You can consider these factors almost like a freight calculator that you use to solve the equation of finding the best pricing. 3PL services can also provide help in determining what the best freight rate is.
Determining the Export Category
The category used to classify an export will often affect the tariff rates and customs fee.
For example, you may be eligible for certain free-trade exemptions, depending on the current agreements between the country of origin and destination.

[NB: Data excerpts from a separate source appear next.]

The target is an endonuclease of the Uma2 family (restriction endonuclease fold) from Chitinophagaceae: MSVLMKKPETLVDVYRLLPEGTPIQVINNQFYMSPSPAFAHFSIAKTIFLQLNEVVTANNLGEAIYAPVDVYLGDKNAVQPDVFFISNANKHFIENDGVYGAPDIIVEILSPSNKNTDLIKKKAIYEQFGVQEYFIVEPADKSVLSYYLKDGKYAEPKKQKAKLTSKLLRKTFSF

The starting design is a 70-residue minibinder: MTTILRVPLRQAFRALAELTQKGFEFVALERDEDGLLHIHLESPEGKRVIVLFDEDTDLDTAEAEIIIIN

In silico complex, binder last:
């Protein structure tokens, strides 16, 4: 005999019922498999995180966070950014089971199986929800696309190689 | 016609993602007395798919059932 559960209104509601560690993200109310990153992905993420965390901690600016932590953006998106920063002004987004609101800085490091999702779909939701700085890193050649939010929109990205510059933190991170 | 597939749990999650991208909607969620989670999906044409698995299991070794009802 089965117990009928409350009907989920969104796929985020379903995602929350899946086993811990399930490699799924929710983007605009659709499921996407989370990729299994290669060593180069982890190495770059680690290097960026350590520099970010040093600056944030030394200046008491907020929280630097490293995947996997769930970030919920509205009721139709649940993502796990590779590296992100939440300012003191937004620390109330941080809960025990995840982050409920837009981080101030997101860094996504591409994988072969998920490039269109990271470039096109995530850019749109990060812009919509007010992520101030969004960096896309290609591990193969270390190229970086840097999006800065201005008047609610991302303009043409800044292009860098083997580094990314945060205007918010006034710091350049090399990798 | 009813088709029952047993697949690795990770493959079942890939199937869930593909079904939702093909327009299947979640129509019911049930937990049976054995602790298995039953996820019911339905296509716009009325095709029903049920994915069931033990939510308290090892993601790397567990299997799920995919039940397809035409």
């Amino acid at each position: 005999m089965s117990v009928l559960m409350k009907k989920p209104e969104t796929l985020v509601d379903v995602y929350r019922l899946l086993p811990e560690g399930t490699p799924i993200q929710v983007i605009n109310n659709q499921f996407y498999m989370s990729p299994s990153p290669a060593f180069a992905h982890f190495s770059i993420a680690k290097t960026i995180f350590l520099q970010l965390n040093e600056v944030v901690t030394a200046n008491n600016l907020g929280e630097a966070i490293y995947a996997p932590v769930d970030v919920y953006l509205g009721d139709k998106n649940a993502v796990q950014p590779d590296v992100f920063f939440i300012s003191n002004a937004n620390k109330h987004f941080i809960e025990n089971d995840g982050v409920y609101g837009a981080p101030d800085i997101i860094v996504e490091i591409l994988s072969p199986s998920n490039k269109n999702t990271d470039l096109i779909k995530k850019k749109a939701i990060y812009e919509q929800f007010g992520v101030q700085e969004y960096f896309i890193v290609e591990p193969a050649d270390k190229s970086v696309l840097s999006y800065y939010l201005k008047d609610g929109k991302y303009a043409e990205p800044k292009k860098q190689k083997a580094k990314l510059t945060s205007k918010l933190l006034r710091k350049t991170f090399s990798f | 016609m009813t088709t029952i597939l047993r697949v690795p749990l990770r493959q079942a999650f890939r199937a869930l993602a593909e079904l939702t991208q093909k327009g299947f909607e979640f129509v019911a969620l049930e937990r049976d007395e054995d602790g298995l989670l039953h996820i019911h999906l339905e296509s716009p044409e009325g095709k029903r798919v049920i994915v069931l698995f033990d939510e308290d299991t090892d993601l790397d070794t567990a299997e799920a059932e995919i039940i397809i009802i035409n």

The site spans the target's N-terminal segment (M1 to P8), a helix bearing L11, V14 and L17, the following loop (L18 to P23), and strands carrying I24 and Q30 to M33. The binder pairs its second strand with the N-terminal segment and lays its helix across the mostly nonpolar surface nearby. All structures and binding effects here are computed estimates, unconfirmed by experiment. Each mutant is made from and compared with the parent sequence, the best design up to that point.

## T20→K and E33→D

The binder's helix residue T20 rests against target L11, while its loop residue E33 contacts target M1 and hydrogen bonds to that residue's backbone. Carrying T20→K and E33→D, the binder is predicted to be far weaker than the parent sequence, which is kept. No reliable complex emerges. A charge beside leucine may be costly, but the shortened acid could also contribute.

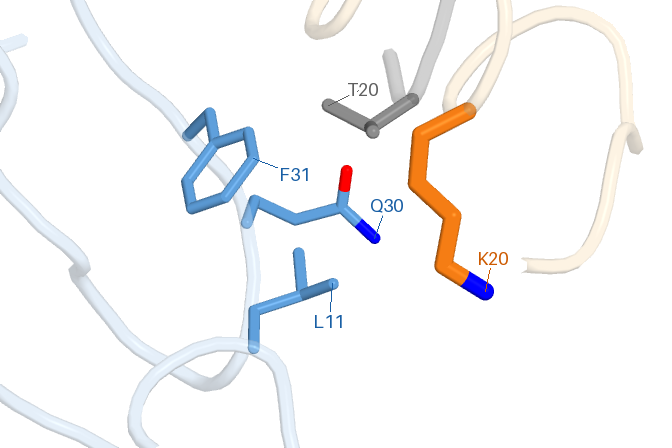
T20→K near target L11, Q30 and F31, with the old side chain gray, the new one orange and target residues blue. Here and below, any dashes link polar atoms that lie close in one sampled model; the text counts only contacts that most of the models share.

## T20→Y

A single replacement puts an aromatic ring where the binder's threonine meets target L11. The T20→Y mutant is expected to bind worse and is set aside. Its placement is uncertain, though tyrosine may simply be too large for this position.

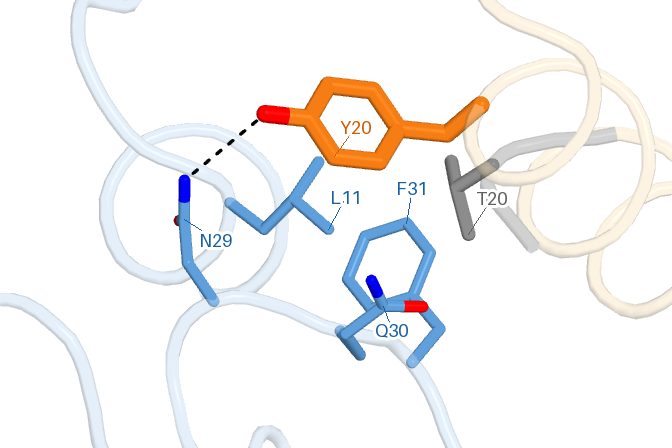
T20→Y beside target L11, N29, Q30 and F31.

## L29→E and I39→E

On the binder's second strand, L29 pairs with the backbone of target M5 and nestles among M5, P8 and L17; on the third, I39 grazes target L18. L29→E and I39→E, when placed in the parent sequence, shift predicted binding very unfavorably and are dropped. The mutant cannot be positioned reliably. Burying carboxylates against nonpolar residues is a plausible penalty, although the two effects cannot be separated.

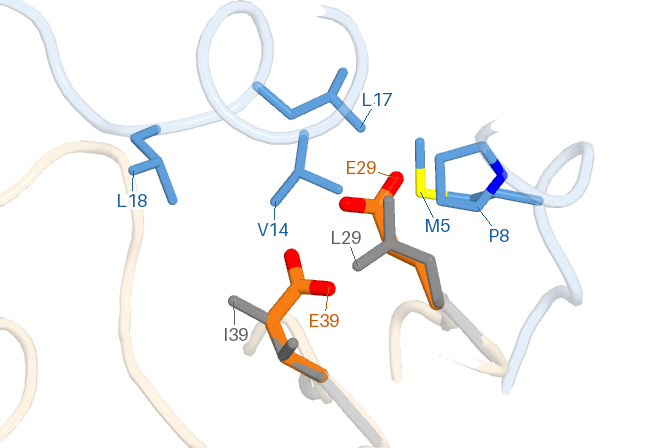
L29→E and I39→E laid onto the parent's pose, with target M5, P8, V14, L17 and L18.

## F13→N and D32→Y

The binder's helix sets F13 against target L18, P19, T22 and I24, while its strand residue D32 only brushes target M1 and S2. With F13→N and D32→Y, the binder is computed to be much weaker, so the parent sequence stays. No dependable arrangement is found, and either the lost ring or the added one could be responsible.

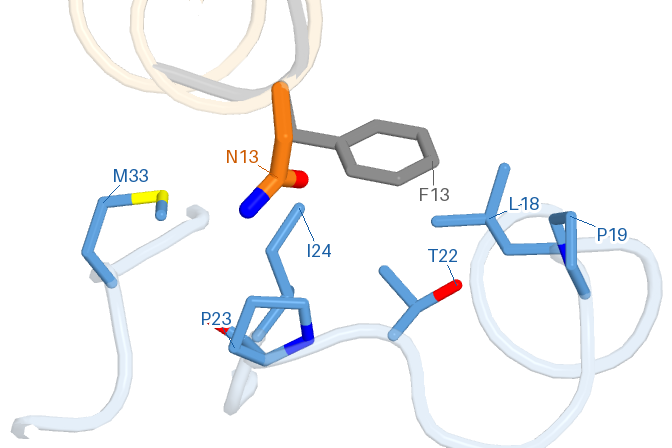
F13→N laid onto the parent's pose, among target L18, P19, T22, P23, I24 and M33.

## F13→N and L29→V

With trade tariffs factoring in a lot to international policy, even more so in recent years, it is in the best interest or your shipping company to pay close attention to what tariffs are currently in place.

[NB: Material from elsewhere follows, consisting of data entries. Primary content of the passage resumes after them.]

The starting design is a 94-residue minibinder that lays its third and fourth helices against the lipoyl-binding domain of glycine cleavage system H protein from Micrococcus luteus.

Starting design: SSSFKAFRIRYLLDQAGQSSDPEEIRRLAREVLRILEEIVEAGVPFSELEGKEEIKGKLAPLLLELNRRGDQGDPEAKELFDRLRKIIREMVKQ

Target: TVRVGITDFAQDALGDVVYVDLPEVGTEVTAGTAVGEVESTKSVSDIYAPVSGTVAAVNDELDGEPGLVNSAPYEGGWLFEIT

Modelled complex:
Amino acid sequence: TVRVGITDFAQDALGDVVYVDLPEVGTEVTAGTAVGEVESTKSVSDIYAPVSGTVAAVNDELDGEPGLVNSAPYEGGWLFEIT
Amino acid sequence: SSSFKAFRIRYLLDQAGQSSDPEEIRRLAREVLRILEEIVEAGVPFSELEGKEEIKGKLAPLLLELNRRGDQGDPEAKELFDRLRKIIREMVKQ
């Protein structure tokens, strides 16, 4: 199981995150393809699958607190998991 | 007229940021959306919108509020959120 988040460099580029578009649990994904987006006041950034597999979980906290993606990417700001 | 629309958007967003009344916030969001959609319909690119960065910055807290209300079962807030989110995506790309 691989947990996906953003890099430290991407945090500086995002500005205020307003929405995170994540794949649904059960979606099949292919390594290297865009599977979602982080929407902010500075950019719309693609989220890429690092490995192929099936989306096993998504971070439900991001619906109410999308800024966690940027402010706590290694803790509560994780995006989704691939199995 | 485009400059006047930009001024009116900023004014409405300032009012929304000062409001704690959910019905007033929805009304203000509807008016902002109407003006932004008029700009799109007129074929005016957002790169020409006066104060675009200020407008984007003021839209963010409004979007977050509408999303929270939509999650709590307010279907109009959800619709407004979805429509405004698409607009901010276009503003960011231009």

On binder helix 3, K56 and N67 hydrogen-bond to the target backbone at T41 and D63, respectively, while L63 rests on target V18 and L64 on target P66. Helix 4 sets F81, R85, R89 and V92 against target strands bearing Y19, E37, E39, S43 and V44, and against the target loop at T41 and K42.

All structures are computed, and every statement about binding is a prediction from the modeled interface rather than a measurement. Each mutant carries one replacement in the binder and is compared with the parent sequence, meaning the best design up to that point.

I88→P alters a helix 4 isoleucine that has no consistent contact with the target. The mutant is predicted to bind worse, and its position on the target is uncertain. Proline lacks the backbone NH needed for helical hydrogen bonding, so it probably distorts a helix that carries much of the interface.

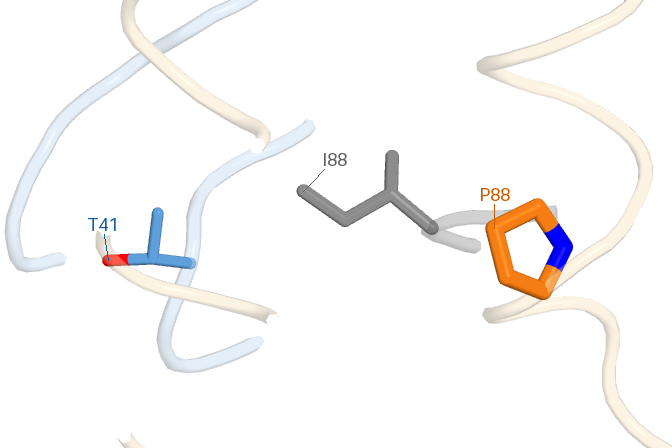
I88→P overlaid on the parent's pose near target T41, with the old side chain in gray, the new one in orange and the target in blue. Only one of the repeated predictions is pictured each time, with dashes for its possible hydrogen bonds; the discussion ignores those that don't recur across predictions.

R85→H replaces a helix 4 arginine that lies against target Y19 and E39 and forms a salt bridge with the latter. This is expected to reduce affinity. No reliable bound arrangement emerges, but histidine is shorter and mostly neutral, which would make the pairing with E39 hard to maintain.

Reduce the Amount of Dunnage Used
Many times, shippers use much more dunnage than may be required to protect a product.
Work with your logistics services or freight forwarding agent to determine how you can minimize the dunnage used while still adequately protecting your product for order fulfillment.

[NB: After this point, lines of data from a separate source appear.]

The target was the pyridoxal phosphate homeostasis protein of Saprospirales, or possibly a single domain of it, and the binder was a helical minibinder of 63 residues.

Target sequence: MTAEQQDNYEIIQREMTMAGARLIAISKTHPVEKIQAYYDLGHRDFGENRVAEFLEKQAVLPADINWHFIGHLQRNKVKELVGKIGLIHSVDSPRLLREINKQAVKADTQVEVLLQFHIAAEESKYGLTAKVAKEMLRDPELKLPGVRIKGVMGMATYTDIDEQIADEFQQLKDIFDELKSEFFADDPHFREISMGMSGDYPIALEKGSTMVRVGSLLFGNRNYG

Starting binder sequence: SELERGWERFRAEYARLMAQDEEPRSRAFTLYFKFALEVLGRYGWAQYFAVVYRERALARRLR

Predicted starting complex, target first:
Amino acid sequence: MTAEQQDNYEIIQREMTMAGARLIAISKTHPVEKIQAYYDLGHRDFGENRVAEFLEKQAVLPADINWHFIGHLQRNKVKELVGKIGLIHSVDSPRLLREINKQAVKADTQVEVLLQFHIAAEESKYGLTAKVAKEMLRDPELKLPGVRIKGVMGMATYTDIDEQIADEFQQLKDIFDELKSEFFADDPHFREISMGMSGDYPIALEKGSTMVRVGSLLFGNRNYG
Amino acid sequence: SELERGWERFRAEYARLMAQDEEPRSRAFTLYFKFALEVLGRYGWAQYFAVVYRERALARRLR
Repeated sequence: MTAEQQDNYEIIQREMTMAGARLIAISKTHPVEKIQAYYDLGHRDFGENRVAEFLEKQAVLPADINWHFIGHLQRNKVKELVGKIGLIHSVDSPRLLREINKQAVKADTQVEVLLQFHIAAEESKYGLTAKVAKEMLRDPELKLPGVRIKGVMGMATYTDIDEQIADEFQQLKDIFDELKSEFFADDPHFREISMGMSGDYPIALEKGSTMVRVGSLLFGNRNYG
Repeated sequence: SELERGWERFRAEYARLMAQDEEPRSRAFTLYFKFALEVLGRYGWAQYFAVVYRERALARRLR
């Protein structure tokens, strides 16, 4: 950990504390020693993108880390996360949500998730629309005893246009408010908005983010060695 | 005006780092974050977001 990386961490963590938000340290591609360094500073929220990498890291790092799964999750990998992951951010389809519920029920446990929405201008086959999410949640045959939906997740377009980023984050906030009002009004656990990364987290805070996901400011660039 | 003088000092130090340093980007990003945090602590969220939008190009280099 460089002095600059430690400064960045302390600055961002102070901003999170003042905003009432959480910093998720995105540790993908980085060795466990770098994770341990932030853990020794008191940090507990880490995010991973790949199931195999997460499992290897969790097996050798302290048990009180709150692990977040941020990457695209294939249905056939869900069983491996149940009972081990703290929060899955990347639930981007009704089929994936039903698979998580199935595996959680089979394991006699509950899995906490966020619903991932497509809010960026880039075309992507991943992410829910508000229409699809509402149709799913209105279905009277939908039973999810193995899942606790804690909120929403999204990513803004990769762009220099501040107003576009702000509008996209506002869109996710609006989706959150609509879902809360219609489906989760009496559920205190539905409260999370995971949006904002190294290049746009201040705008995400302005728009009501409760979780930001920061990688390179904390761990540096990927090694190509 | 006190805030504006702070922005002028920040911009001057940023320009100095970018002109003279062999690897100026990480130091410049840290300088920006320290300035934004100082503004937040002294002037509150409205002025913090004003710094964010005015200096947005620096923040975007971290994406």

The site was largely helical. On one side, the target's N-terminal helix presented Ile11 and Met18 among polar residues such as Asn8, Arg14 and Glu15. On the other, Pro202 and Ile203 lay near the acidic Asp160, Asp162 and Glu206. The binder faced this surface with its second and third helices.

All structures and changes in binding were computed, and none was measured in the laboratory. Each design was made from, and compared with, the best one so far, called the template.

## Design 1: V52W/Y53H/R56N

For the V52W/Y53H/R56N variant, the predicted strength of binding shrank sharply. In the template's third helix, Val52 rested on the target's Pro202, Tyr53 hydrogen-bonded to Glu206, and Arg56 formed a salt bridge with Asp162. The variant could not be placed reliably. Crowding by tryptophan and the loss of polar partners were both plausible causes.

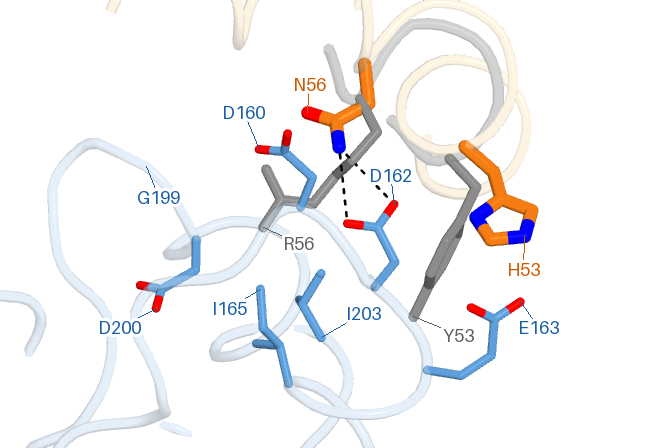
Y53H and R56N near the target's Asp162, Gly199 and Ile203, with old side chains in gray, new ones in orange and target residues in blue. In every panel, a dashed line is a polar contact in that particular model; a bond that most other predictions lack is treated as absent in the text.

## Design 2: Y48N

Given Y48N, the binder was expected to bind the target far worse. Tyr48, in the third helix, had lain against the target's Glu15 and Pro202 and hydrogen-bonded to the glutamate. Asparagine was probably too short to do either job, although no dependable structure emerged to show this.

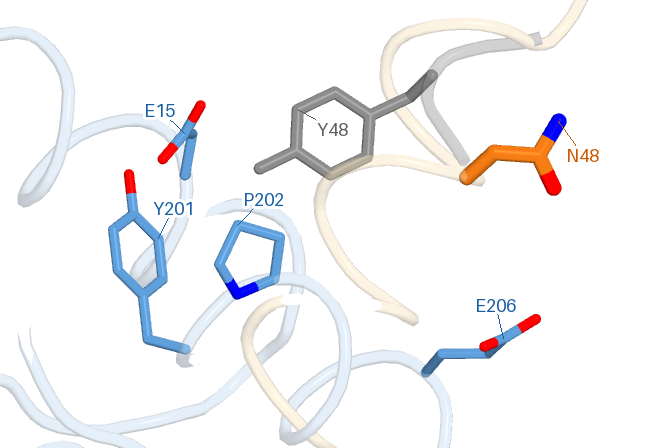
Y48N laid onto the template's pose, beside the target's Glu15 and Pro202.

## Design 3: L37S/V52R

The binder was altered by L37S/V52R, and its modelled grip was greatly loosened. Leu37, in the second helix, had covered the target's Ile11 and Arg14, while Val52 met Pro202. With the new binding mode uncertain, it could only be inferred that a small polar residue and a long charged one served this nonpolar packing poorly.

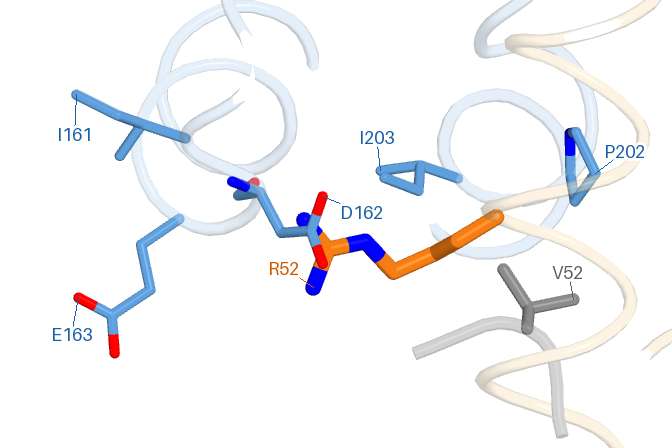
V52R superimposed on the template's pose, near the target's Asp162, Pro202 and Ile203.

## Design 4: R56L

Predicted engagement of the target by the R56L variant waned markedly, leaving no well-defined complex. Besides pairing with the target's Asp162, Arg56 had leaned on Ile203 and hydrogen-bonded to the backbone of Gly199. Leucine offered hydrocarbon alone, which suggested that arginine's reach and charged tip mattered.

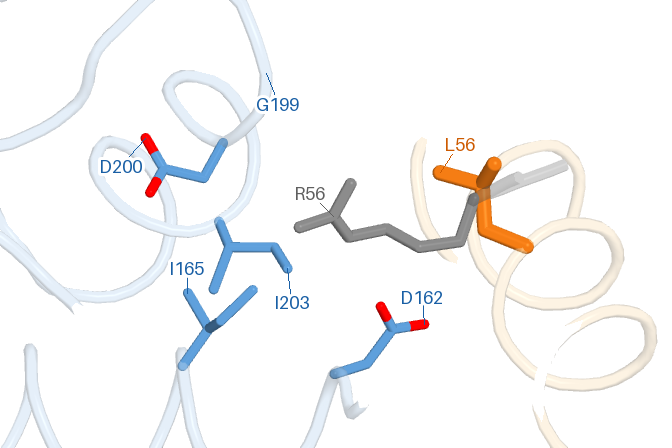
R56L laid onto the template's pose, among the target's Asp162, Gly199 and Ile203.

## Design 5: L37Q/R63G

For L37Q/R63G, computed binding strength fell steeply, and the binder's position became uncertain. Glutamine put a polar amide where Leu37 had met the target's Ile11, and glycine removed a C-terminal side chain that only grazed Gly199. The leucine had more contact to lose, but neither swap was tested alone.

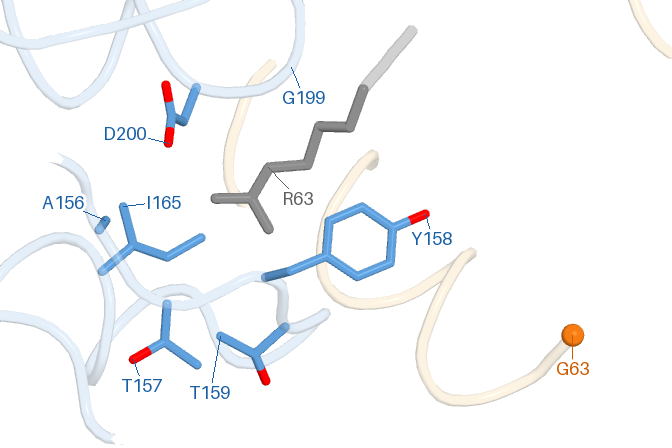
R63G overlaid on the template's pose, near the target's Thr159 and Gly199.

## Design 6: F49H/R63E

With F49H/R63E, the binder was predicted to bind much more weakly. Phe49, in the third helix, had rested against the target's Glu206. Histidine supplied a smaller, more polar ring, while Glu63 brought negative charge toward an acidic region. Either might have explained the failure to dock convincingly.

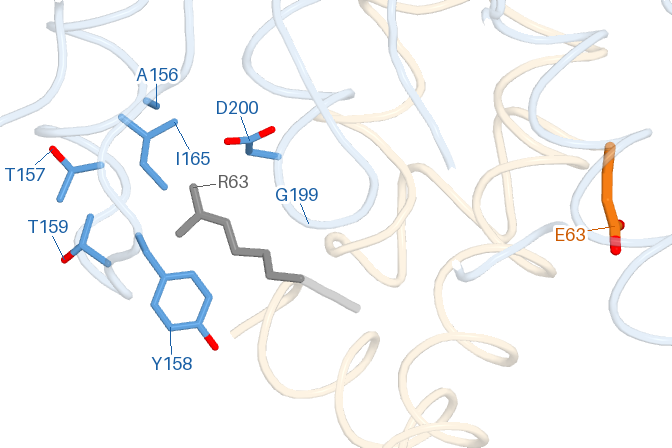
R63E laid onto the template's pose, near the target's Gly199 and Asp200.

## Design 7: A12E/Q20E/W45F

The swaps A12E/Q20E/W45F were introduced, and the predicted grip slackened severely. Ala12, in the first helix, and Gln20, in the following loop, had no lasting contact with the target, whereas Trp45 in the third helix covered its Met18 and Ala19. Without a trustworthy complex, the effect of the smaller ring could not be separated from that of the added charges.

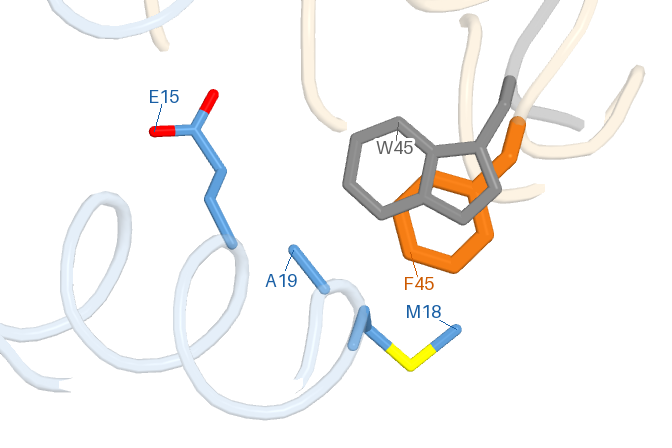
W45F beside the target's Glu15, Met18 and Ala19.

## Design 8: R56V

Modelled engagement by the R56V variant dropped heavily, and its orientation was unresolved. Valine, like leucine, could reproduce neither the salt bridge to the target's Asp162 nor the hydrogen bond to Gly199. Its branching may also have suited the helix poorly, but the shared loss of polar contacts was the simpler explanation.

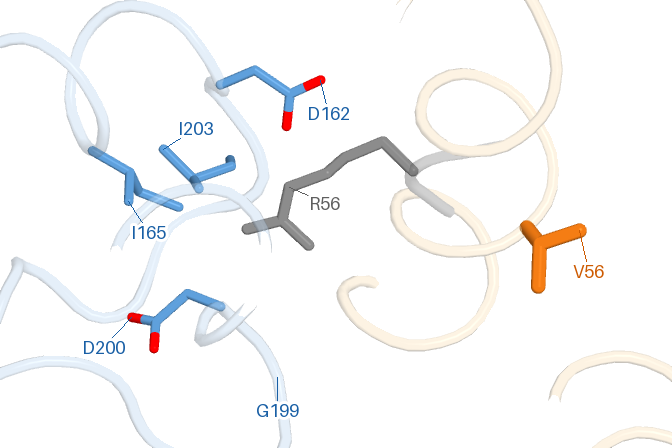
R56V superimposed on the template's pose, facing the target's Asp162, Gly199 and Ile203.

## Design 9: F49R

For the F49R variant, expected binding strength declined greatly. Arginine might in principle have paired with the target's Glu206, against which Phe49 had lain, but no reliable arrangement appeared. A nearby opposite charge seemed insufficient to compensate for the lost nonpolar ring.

Ensure the company’s accounting firm understands the exporting costs and how each relates to accounting.
Taking the correct deductions and using the right accounting strategies that take into consideration all the costs associated with shipping can often make a significant difference in profitability in the short and long term.
Don’t forget about exchange rates, which must be factored in when planning costs of shipments.
Third party logistics services include assisting in managing your paperwork on costs and rates, so utilizing a 3PL can greatly optimize this process and leave more time open for you to focus on other pressing concerns.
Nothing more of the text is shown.